Records from a data collection:
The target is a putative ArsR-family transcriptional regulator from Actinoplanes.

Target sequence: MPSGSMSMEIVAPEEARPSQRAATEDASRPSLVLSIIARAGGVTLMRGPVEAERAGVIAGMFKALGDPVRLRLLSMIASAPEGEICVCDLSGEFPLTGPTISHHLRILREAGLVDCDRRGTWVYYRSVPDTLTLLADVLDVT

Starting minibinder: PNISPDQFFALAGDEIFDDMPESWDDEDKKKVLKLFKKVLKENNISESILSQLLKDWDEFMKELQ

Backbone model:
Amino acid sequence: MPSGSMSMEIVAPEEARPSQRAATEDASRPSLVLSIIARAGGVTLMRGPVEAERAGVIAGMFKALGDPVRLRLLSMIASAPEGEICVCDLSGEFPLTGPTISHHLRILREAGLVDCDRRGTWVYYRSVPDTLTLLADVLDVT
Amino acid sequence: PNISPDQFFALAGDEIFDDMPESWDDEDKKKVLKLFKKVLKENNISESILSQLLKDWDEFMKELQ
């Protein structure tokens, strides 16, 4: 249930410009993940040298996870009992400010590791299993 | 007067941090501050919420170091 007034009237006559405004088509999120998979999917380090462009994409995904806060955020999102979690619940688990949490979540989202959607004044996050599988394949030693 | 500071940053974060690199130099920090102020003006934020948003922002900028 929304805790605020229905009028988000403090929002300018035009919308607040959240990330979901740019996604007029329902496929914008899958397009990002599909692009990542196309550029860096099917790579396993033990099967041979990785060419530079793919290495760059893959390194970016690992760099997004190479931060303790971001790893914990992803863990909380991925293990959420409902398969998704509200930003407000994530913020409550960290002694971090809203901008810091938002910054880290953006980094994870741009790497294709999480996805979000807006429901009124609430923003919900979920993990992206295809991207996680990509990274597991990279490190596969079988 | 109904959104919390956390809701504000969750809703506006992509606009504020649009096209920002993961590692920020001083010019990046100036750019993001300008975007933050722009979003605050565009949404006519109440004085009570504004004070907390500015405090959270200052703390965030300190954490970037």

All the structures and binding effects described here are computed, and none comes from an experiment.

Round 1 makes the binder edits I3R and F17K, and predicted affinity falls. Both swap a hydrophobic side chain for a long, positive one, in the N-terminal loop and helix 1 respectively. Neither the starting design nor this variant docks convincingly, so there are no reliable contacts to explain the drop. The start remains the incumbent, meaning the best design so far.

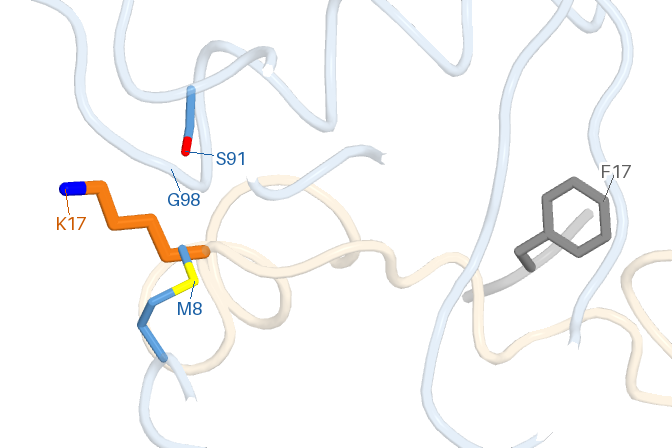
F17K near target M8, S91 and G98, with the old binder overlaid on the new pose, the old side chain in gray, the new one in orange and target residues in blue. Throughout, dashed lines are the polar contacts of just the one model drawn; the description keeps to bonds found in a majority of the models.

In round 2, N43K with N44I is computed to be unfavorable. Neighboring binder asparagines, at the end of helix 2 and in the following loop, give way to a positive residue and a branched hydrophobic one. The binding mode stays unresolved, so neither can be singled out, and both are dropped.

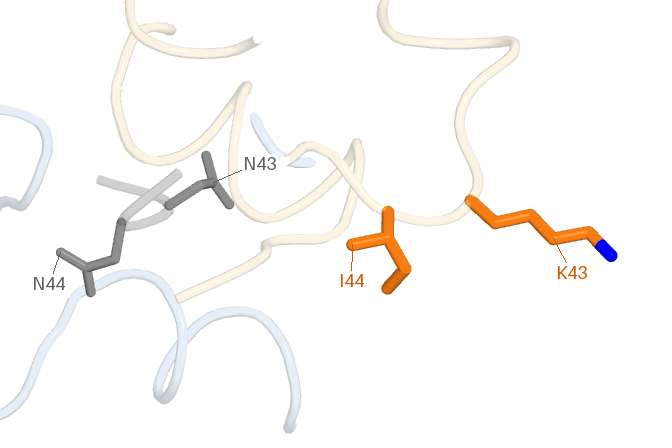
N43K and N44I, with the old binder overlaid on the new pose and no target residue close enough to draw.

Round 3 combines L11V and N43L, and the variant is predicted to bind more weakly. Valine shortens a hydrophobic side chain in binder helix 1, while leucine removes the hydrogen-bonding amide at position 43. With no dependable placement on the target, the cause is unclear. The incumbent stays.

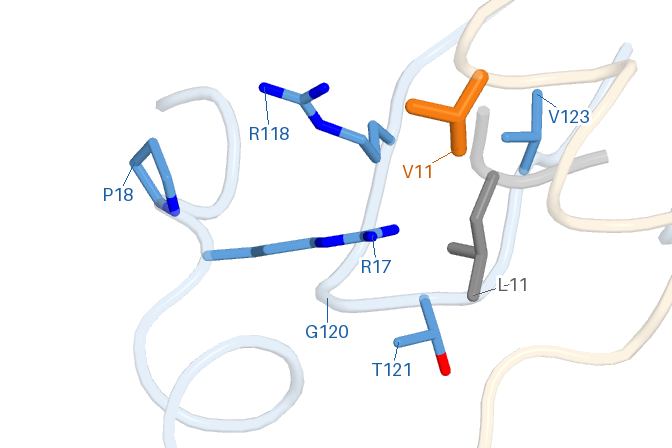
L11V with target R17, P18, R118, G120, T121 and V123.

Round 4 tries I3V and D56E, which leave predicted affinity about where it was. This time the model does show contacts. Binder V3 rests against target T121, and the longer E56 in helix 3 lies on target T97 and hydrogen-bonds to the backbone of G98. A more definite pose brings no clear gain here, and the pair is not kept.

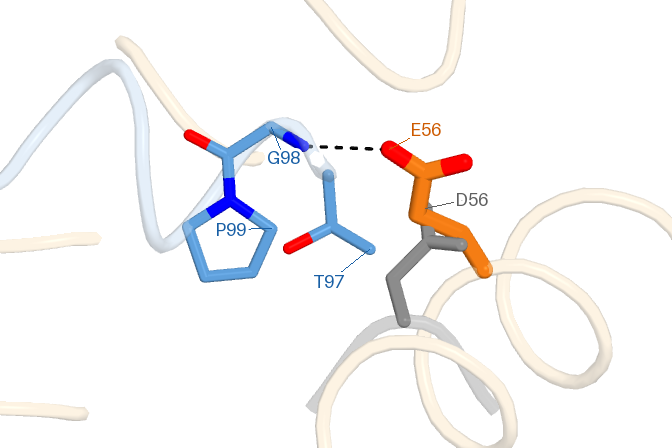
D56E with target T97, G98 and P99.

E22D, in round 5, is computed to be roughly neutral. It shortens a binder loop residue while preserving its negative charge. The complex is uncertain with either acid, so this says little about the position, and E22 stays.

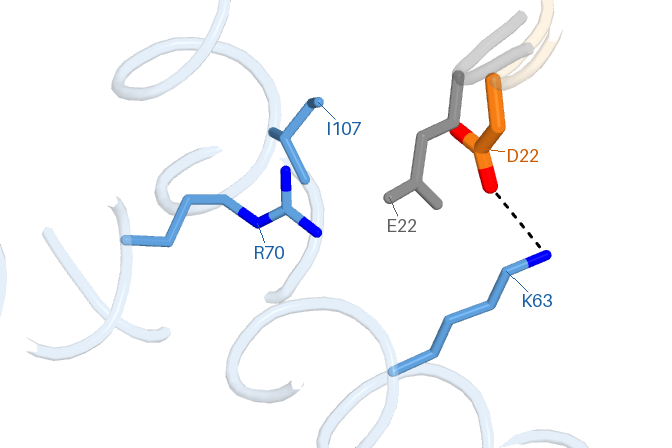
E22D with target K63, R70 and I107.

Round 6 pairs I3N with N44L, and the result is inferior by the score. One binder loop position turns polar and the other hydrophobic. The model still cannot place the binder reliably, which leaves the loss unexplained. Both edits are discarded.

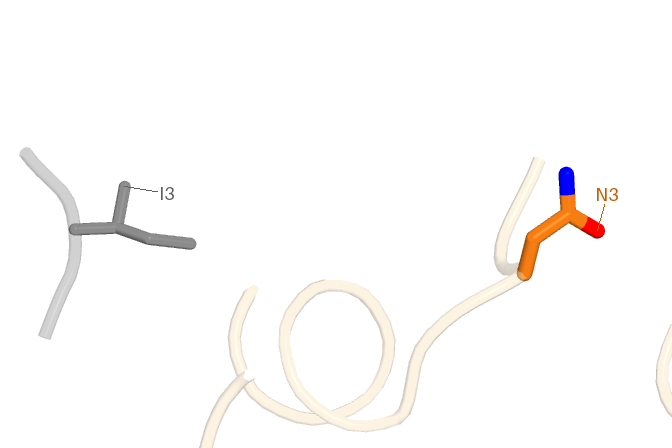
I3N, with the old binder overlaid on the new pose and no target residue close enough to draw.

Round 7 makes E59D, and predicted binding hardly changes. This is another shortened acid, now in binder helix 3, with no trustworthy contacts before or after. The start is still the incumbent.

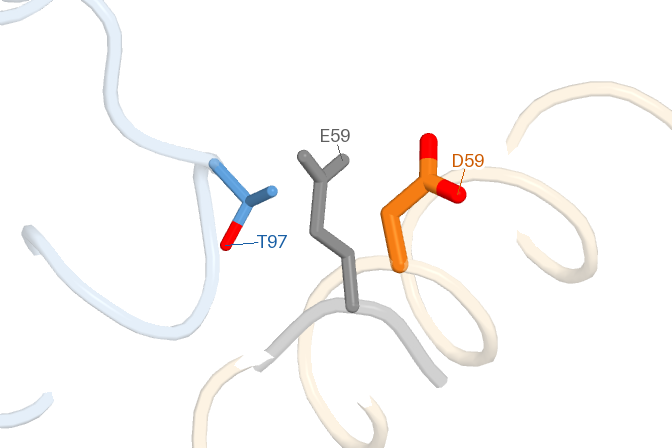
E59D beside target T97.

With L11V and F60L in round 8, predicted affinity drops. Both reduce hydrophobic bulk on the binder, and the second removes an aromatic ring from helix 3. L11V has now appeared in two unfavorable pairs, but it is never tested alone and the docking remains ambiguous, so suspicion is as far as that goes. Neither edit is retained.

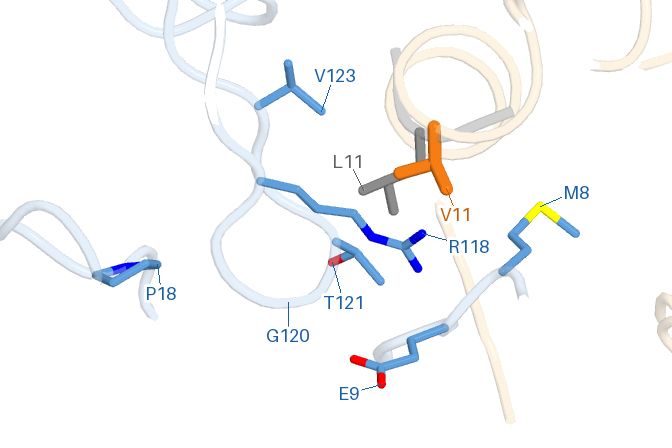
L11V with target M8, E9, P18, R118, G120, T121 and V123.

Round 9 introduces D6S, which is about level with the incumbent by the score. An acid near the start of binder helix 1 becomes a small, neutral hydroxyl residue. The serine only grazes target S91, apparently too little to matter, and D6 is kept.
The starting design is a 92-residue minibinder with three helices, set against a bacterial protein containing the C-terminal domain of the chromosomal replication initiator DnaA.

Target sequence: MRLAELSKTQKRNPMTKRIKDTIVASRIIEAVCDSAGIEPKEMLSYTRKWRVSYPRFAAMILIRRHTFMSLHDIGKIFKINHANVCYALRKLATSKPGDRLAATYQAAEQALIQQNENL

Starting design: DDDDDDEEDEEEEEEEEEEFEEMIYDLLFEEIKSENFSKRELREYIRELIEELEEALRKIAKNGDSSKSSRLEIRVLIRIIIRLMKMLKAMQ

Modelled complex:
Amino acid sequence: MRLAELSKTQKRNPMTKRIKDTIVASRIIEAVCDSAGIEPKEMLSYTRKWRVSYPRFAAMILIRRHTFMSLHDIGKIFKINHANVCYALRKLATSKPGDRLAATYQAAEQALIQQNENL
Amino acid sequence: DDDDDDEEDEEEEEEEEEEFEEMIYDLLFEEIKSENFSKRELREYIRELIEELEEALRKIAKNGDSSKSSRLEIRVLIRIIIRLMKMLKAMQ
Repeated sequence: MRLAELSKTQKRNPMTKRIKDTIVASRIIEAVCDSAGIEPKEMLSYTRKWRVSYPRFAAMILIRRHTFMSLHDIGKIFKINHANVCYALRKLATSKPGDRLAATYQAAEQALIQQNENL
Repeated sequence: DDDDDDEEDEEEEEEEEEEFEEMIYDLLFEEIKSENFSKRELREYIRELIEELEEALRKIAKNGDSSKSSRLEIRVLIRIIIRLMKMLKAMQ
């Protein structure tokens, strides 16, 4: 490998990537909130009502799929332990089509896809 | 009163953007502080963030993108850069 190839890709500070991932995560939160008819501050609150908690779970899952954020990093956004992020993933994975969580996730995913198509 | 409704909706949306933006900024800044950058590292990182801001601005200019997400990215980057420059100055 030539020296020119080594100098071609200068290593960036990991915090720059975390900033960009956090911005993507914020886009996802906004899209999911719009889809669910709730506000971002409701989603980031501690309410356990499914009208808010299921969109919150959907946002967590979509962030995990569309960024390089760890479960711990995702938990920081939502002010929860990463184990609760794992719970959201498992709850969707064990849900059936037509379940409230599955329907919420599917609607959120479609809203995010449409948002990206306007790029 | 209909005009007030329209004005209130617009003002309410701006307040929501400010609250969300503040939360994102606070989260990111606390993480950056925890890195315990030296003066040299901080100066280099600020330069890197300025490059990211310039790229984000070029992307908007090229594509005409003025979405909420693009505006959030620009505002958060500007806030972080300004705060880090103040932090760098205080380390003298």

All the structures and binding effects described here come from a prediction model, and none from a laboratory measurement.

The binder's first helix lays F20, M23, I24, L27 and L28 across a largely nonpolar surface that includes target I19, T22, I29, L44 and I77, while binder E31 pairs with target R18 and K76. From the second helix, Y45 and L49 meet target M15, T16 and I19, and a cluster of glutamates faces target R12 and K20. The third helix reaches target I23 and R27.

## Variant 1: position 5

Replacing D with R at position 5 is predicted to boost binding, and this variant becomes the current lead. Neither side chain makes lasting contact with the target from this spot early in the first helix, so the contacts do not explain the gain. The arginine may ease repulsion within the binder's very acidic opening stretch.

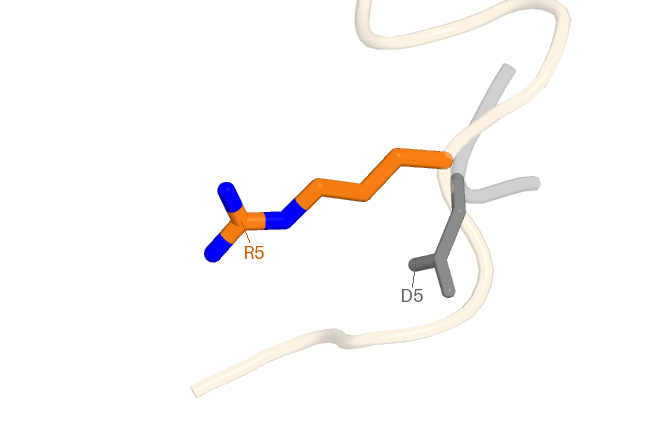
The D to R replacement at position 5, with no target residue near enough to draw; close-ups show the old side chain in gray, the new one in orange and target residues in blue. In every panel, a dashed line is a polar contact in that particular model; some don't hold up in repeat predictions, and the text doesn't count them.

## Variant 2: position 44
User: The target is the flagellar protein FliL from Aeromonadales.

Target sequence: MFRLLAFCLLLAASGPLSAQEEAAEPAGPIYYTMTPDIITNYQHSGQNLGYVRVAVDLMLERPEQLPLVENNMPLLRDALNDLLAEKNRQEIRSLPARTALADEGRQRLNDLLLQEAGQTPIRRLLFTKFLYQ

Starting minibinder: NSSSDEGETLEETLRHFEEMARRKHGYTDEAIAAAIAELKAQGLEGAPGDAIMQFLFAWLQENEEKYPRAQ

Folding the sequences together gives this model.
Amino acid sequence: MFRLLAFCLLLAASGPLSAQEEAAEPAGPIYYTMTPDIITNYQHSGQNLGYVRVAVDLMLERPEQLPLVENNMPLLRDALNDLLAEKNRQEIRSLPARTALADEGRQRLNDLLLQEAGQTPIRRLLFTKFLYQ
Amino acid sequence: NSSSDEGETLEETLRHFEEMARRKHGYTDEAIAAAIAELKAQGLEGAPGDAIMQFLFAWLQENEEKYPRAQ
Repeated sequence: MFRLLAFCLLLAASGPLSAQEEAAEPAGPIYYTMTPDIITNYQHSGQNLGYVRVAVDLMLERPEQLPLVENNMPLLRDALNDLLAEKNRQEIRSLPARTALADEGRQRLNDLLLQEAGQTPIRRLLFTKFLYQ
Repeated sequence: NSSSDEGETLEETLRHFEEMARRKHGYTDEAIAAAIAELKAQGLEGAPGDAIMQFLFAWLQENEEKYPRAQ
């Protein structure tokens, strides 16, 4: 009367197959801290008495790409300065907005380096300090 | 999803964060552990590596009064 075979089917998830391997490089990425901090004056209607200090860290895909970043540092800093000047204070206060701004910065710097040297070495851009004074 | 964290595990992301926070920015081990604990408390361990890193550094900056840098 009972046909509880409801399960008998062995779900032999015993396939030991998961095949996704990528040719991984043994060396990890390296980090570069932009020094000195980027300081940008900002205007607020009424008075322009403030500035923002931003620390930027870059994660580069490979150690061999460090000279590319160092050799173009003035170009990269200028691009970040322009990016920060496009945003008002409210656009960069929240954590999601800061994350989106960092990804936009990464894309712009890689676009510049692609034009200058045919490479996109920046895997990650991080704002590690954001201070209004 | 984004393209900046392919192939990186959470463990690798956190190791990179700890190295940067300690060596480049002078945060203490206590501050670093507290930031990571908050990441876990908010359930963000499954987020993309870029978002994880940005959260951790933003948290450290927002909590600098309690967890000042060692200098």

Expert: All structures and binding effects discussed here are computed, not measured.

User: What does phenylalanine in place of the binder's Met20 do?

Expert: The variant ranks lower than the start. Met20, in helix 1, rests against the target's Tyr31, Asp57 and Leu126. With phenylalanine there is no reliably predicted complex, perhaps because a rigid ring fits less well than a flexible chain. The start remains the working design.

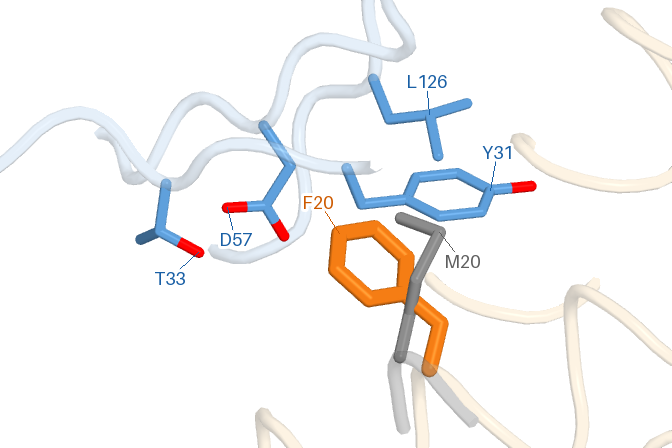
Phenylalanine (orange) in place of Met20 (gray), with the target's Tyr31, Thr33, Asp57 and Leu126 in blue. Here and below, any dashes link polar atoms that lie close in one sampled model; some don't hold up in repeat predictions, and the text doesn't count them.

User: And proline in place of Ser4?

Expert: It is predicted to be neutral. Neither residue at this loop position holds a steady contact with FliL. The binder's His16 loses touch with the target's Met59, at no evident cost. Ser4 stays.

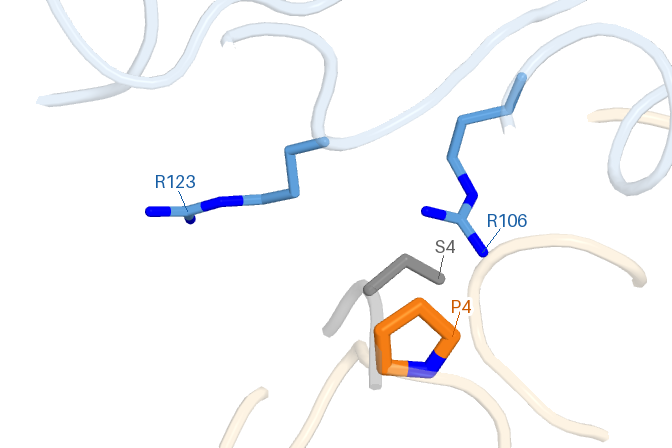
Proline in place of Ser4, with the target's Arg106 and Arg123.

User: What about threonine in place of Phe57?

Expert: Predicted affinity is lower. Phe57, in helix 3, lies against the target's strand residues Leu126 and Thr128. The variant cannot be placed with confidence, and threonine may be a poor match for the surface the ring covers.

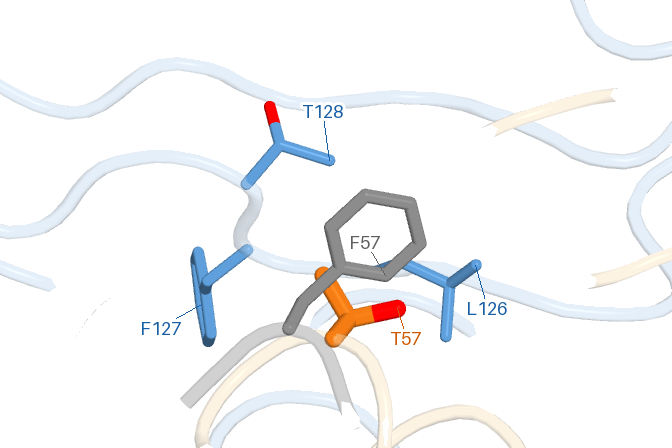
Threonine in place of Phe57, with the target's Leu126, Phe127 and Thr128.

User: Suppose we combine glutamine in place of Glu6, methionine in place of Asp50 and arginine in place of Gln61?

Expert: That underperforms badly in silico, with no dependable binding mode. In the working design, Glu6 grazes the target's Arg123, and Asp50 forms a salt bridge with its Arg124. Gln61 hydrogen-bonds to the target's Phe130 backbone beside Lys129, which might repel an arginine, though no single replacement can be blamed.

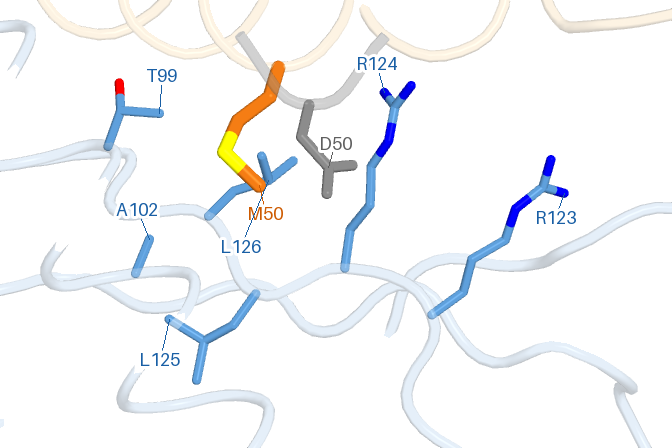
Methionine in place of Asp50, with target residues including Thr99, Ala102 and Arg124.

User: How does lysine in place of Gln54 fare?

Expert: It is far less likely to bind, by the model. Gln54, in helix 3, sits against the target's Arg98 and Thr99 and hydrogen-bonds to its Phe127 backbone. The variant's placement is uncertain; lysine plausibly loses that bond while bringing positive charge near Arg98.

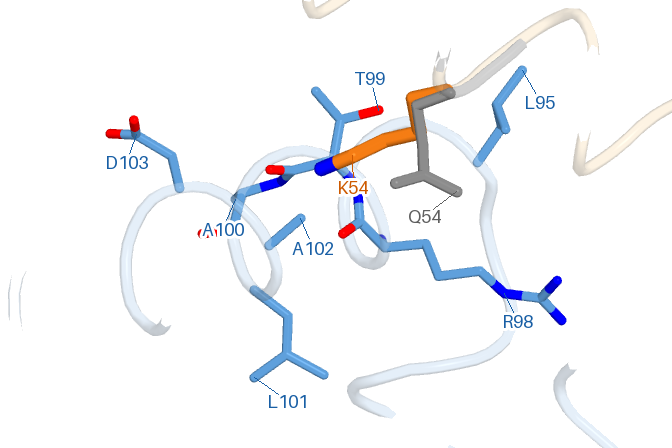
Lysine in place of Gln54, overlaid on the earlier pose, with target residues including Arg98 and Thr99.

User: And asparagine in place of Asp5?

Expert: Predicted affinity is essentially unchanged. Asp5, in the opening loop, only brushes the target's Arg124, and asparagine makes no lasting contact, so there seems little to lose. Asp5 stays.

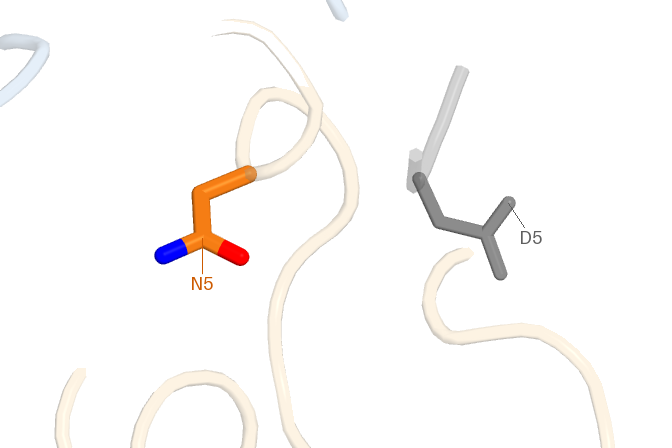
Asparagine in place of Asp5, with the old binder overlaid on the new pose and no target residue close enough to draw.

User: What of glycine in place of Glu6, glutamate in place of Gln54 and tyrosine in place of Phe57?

→ **EXERCISE**: I'd like the lines above from the one with "All the structures and binding effects described here come" up to and including the one with "## Variant 1: position 5" copied exactly, with no other lines.

→ **OUTPUT OF THE TASK**:
All the structures and binding effects described here come from a prediction model, and none from a laboratory measurement.

The binder's first helix lays F20, M23, I24, L27 and L28 across a largely nonpolar surface that includes target I19, T22, I29, L44 and I77, while binder E31 pairs with target R18 and K76. From the second helix, Y45 and L49 meet target M15, T16 and I19, and a cluster of glutamates faces target R12 and K20. The third helix reaches target I23 and R27.

## Variant 1: position 5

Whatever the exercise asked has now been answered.